Task input: Begin

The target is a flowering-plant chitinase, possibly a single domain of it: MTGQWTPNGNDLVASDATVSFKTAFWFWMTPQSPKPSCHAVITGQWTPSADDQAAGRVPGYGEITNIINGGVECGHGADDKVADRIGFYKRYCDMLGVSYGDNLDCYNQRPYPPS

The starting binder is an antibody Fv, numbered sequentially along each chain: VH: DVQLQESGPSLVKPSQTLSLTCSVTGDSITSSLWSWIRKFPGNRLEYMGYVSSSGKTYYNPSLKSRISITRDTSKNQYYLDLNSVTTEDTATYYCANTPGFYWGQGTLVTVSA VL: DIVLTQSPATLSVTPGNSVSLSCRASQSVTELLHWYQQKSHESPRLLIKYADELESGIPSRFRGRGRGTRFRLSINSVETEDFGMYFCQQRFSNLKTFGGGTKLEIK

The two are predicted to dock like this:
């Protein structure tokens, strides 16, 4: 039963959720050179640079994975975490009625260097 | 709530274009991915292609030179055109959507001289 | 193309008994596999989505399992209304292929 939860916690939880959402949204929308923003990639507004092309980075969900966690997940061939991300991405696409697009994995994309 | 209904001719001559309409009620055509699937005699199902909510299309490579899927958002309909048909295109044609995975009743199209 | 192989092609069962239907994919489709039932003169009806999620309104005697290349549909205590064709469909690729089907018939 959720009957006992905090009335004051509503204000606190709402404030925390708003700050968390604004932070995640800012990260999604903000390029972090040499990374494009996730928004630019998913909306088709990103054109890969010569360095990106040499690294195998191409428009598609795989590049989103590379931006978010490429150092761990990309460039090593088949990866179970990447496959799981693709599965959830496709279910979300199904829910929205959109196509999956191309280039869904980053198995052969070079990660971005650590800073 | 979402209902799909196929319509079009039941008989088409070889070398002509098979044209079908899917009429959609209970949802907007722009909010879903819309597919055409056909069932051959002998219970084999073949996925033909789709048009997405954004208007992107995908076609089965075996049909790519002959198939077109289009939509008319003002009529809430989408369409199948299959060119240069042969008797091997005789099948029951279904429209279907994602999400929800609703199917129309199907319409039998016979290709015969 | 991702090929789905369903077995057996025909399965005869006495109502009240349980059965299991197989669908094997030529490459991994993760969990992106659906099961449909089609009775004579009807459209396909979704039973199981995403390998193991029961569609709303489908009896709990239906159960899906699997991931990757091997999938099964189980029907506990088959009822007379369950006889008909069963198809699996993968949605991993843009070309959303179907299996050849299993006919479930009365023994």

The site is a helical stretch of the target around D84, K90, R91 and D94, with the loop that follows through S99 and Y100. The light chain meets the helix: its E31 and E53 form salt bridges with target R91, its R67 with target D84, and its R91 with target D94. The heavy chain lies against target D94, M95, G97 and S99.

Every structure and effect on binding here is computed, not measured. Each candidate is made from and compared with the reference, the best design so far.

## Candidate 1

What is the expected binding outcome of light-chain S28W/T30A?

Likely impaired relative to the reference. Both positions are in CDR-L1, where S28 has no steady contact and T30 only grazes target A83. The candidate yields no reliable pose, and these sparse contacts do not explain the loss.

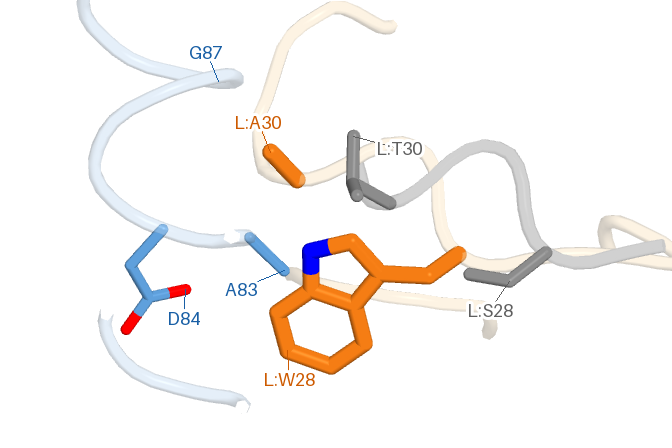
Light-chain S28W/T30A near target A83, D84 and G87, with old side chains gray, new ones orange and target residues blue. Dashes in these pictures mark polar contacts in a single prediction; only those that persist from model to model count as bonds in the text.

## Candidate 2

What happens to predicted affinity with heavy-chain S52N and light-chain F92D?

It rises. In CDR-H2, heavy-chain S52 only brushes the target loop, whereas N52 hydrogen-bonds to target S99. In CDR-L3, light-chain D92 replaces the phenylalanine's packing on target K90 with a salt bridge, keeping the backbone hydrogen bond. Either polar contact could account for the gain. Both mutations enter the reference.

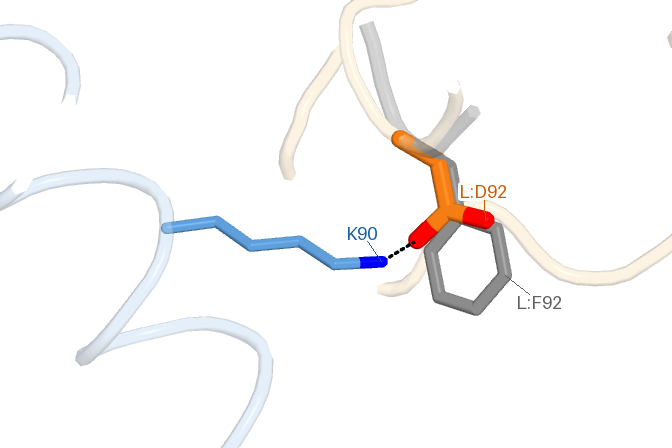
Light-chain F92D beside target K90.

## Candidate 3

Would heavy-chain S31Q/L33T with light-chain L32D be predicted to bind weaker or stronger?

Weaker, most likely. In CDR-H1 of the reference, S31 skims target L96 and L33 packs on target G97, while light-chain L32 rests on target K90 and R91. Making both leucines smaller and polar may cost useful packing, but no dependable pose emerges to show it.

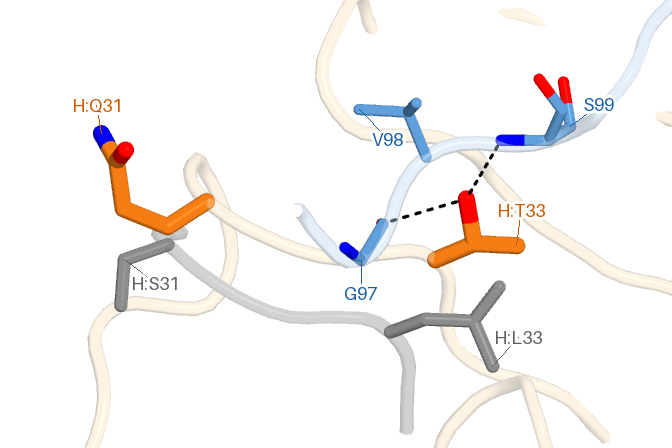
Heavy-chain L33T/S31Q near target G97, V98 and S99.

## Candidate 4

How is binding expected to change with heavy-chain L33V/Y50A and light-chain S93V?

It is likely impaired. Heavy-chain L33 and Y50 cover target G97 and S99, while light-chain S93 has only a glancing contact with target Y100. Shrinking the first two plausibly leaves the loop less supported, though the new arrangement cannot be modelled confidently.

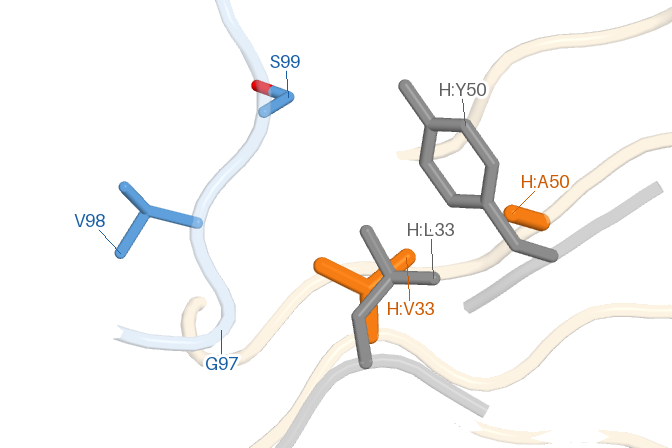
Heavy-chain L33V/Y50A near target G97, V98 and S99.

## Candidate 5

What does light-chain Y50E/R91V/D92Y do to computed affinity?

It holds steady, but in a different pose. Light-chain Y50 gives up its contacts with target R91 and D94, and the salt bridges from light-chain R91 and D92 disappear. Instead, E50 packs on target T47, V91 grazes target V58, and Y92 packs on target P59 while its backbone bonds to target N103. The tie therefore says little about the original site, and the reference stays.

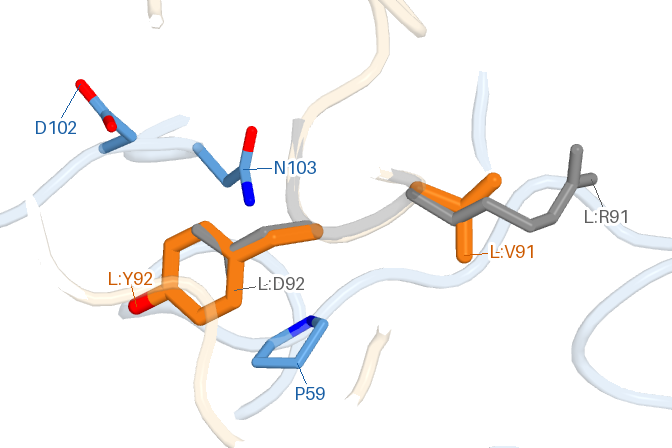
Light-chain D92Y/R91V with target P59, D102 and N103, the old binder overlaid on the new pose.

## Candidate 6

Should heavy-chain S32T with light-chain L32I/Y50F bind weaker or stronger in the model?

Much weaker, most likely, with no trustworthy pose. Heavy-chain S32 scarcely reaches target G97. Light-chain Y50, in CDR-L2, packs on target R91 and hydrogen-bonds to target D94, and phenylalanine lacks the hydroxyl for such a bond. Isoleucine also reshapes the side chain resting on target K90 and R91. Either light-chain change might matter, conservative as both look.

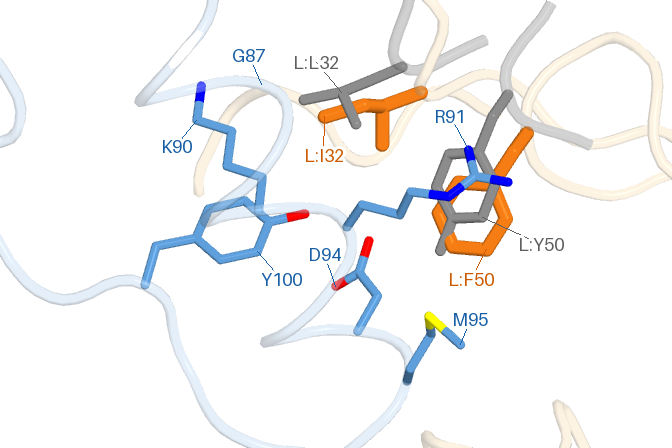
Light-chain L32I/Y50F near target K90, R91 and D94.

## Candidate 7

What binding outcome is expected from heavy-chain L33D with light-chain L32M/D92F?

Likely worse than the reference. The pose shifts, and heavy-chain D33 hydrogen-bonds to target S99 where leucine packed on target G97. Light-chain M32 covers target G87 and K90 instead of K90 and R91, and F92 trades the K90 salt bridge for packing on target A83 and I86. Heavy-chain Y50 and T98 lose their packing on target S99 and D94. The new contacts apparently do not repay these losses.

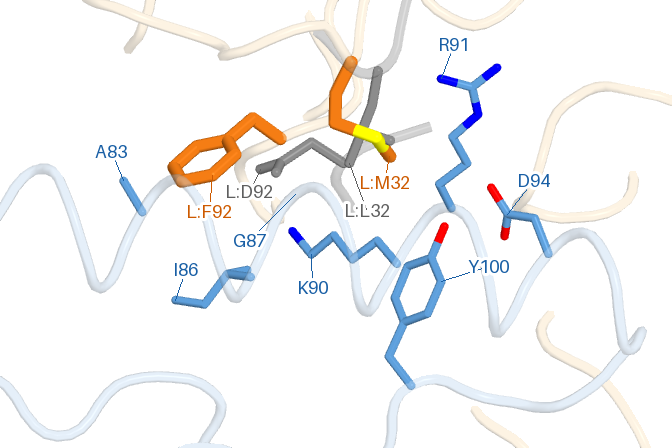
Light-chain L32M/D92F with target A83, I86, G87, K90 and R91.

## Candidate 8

Task input: End

Instructions to follow: Leave out the pictures and return every record word for word.

Solution to the exercise:
The target is a flowering-plant chitinase, possibly a single domain of it: MTGQWTPNGNDLVASDATVSFKTAFWFWMTPQSPKPSCHAVITGQWTPSADDQAAGRVPGYGEITNIINGGVECGHGADDKVADRIGFYKRYCDMLGVSYGDNLDCYNQRPYPPS

The starting binder is an antibody Fv, numbered sequentially along each chain: VH: DVQLQESGPSLVKPSQTLSLTCSVTGDSITSSLWSWIRKFPGNRLEYMGYVSSSGKTYYNPSLKSRISITRDTSKNQYYLDLNSVTTEDTATYYCANTPGFYWGQGTLVTVSA VL: DIVLTQSPATLSVTPGNSVSLSCRASQSVTELLHWYQQKSHESPRLLIKYADELESGIPSRFRGRGRGTRFRLSINSVETEDFGMYFCQQRFSNLKTFGGGTKLEIK

The two are predicted to dock like this:
């Protein structure tokens, strides 16, 4: 039963959720050179640079994975975490009625260097 | 709530274009991915292609030179055109959507001289 | 193309008994596999989505399992209304292929 939860916690939880959402949204929308923003990639507004092309980075969900966690997940061939991300991405696409697009994995994309 | 209904001719001559309409009620055509699937005699199902909510299309490579899927958002309909048909295109044609995975009743199209 | 192989092609069962239907994919489709039932003169009806999620309104005697290349549909205590064709469909690729089907018939 959720009957006992905090009335004051509503204000606190709402404030925390708003700050968390604004932070995640800012990260999604903000390029972090040499990374494009996730928004630019998913909306088709990103054109890969010569360095990106040499690294195998191409428009598609795989590049989103590379931006978010490429150092761990990309460039090593088949990866179970990447496959799981693709599965959830496709279910979300199904829910929205959109196509999956191309280039869904980053198995052969070079990660971005650590800073 | 979402209902799909196929319509079009039941008989088409070889070398002509098979044209079908899917009429959609209970949802907007722009909010879903819309597919055409056909069932051959002998219970084999073949996925033909789709048009997405954004208007992107995908076609089965075996049909790519002959198939077109289009939509008319003002009529809430989408369409199948299959060119240069042969008797091997005789099948029951279904429209279907994602999400929800609703199917129309199907319409039998016979290709015969 | 991702090929789905369903077995057996025909399965005869006495109502009240349980059965299991197989669908094997030529490459991994993760969990992106659906099961449909089609009775004579009807459209396909979704039973199981995403390998193991029961569609709303489908009896709990239906159960899906699997991931990757091997999938099964189980029907506990088959009822007379369950006889008909069963198809699996993968949605991993843009070309959303179907299996050849299993006919479930009365023994």

The site is a helical stretch of the target around D84, K90, R91 and D94, with the loop that follows through S99 and Y100. The light chain meets the helix: its E31 and E53 form salt bridges with target R91, its R67 with target D84, and its R91 with target D94. The heavy chain lies against target D94, M95, G97 and S99.

Every structure and effect on binding here is computed, not measured. Each candidate is made from and compared with the reference, the best design so far.

## Candidate 1

What is the expected binding outcome of light-chain S28W/T30A?

Likely impaired relative to the reference. Both positions are in CDR-L1, where S28 has no steady contact and T30 only grazes target A83. The candidate yields no reliable pose, and these sparse contacts do not explain the loss.

Light-chain S28W/T30A near target A83, D84 and G87, with old side chains gray, new ones orange and target residues blue. Dashes in these pictures mark polar contacts in a single prediction; only those that persist from model to model count as bonds in the text.

## Candidate 2

What happens to predicted affinity with heavy-chain S52N and light-chain F92D?

It rises. In CDR-H2, heavy-chain S52 only brushes the target loop, whereas N52 hydrogen-bonds to target S99. In CDR-L3, light-chain D92 replaces the phenylalanine's packing on target K90 with a salt bridge, keeping the backbone hydrogen bond. Either polar contact could account for the gain. Both mutations enter the reference.

Light-chain F92D beside target K90.

## Candidate 3

Would heavy-chain S31Q/L33T with light-chain L32D be predicted to bind weaker or stronger?

Weaker, most likely. In CDR-H1 of the reference, S31 skims target L96 and L33 packs on target G97, while light-chain L32 rests on target K90 and R91. Making both leucines smaller and polar may cost useful packing, but no dependable pose emerges to show it.

Heavy-chain L33T/S31Q near target G97, V98 and S99.

## Candidate 4

How is binding expected to change with heavy-chain L33V/Y50A and light-chain S93V?

It is likely impaired. Heavy-chain L33 and Y50 cover target G97 and S99, while light-chain S93 has only a glancing contact with target Y100. Shrinking the first two plausibly leaves the loop less supported, though the new arrangement cannot be modelled confidently.

Heavy-chain L33V/Y50A near target G97, V98 and S99.

## Candidate 5

What does light-chain Y50E/R91V/D92Y do to computed affinity?

It holds steady, but in a different pose. Light-chain Y50 gives up its contacts with target R91 and D94, and the salt bridges from light-chain R91 and D92 disappear. Instead, E50 packs on target T47, V91 grazes target V58, and Y92 packs on target P59 while its backbone bonds to target N103. The tie therefore says little about the original site, and the reference stays.

Light-chain D92Y/R91V with target P59, D102 and N103, the old binder overlaid on the new pose.

## Candidate 6

Should heavy-chain S32T with light-chain L32I/Y50F bind weaker or stronger in the model?

Much weaker, most likely, with no trustworthy pose. Heavy-chain S32 scarcely reaches target G97. Light-chain Y50, in CDR-L2, packs on target R91 and hydrogen-bonds to target D94, and phenylalanine lacks the hydroxyl for such a bond. Isoleucine also reshapes the side chain resting on target K90 and R91. Either light-chain change might matter, conservative as both look.

Light-chain L32I/Y50F near target K90, R91 and D94.

## Candidate 7

What binding outcome is expected from heavy-chain L33D with light-chain L32M/D92F?

Likely worse than the reference. The pose shifts, and heavy-chain D33 hydrogen-bonds to target S99 where leucine packed on target G97. Light-chain M32 covers target G87 and K90 instead of K90 and R91, and F92 trades the K90 salt bridge for packing on target A83 and I86. Heavy-chain Y50 and T98 lose their packing on target S99 and D94. The new contacts apparently do not repay these losses.

Light-chain L32M/D92F with target A83, I86, G87, K90 and R91.

## Candidate 8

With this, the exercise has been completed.